From that day on, Joe found any excuse to visit Mr. Mason, not to see the latest models, but to talk to the first girl he didn’t think was soppy. Molly finally gave in and agreed to go to the cinema with him to see John Wayne in The Quiet Man, not Molly’s first choice. The following week they went to see Spencer Tracy in Pat and Mike, her choice, and Joe accepted that was how it was going to be for the rest of their lives.
A year later, Joe proposed to Molly on bended knee, and even bought an engagement ring from H. Samuel, which he’d spent two weeks’ salary on. But she turned him down. Not because she didn’t want to marry Joe, but she wouldn’t consider marriage until they could afford a place of their own.
“But if we get married,” said Joe, “we can put our name down for a council house, and not have to go on living with my parents.” Molly didn’t want to live in a council house.
And then the worst thing that could happen, happened. Joe got the sack.
“It ain’t that you’re no good at the job, lad,” said the supervisor, “but bosses at council want cutbacks, so it’s last in, first out, and as you’ve only been with us for a couple of years, I’ll have to let you go. Sorry about that.”
Just when Joe thought it couldn’t get any worse, Molly announced she was pregnant.

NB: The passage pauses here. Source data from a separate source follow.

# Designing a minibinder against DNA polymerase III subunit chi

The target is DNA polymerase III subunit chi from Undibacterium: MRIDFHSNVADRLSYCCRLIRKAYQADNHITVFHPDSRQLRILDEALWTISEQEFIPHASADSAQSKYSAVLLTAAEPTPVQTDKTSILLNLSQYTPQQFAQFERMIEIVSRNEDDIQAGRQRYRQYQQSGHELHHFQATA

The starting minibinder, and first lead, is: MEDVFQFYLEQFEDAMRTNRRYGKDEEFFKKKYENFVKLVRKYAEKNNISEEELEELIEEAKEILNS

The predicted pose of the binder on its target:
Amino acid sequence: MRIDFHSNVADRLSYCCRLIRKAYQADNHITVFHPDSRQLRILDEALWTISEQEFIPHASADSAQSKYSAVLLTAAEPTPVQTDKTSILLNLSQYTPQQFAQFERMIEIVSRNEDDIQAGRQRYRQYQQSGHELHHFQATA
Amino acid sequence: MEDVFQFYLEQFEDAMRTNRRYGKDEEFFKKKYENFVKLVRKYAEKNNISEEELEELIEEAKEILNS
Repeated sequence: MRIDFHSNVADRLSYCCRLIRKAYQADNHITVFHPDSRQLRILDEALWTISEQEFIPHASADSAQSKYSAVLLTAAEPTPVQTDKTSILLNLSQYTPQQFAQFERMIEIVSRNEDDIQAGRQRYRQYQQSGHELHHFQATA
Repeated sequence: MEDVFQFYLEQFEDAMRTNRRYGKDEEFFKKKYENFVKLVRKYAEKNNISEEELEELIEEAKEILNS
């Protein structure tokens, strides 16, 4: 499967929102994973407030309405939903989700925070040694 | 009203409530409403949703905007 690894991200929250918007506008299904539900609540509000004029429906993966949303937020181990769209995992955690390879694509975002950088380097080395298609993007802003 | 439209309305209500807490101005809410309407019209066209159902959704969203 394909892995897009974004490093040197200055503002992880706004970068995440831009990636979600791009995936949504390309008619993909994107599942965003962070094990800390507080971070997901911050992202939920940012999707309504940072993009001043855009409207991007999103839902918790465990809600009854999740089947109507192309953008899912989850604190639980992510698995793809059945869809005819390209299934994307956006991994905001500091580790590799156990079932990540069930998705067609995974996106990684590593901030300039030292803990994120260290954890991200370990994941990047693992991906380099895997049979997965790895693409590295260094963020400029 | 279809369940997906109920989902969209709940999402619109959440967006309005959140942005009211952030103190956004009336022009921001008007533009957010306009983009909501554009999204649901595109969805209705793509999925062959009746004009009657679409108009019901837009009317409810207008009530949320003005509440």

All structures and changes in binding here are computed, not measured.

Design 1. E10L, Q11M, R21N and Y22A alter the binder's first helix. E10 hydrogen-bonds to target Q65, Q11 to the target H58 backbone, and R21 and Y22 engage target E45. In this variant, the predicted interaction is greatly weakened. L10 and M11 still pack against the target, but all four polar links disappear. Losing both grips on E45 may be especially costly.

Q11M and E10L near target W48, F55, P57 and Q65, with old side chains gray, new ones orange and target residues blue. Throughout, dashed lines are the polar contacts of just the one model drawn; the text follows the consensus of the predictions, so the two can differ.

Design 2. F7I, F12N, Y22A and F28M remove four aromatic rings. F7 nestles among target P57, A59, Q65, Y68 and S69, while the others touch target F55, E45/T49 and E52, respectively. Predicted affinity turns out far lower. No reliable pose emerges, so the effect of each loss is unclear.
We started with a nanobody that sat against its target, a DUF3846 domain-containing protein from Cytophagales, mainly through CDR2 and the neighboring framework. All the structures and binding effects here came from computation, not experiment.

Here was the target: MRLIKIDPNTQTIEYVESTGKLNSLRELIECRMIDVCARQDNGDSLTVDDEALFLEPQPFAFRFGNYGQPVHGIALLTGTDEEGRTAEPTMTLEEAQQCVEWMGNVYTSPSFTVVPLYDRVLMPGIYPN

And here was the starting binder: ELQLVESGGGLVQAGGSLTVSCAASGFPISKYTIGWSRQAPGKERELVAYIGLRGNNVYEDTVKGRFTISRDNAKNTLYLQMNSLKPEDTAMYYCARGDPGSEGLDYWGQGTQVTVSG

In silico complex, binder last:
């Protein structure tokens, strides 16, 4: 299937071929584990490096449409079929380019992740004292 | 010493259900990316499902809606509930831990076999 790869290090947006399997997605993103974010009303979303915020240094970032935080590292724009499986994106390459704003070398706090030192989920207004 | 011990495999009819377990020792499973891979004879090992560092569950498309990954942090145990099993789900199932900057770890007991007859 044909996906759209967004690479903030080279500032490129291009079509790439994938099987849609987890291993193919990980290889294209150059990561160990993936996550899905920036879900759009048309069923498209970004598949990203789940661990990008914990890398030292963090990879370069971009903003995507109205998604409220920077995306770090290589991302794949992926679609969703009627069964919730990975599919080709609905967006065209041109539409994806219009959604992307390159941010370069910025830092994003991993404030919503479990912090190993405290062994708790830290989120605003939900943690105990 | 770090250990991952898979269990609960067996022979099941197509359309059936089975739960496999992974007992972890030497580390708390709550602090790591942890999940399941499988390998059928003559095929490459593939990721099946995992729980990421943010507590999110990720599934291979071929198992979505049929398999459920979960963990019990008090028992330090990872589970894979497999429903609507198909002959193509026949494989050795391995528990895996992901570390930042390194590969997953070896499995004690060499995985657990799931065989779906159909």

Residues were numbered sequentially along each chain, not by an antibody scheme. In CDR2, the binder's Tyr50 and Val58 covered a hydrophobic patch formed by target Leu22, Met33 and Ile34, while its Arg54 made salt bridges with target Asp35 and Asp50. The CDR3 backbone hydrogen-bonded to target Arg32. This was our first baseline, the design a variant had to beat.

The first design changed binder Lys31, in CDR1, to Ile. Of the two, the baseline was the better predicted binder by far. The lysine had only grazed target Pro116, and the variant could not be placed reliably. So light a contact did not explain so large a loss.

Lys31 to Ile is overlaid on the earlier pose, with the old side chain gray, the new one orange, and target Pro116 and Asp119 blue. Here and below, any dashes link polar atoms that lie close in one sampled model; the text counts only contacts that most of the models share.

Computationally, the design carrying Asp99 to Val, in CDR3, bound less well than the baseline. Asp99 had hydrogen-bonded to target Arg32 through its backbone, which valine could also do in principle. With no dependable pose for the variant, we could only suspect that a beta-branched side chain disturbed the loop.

They were married a month later, his dad having told him in no uncertain terms, “There’s never been a bastard in our family, and we won’t be startin’ now.”
Once the banns had been read, the wedding was held three weeks later at St. Mary the Immaculate parish church, with a reception afterward at the King’s Arms across the road. No expense spared. The girls drank Babycham, while the lads downed pints of Barnsford bitter and cleared the pub out of crisps and pork pies. Everyone had a good time. But when the newly married couple woke up in Mr. Simpson’s spare room the following morning, Joe was still on the dole, and Molly was still pregnant, and they didn’t have enough money for a honeymoon, even a weekend in Blackpool.
That was when their uncle Bert, without intending to, changed their whole lives.
Uncle Bert worked at Barnsford Zoo, where he cleaned out Big Boris’s cage, the lion folks came to see from all over the county. It was at his wedding bash over a pint of bitter that Bert told Joe a job might be coming up at the zoo, and if he popped in on Monday, he’d introduce him to the manager, Mr. Turner.
On Monday morning, Joe put on a clean shirt and a pair of neatly pressed trousers, and borrowed one of his father’s two ties. He was on the top deck of a double-decker bus on his way to the zoo, when he first spotted the piece of land in the distance. He couldn’t take his eyes off it. When he got off the bus, he didn’t head straight for the nearest turnstile, but walked in the opposite direction.
Joe stood and stared at a large plot of waste land that must have had a hundred vehicles parked on it. He spent the day watching as cars, vans, even coaches came and went, filling any space that was available with no rhyme or reason, some of the drivers not even visiting the zoo. An idea was beginning to form in his mind, and by the end of the day, Joe’s only thought was, could he get away with it?
“So did Mr. Turner offer you the job?” asked Molly when Joe arrived back just in time for tea.
“I never saw Mr. Turner,” Joe admitted. “Something came up.”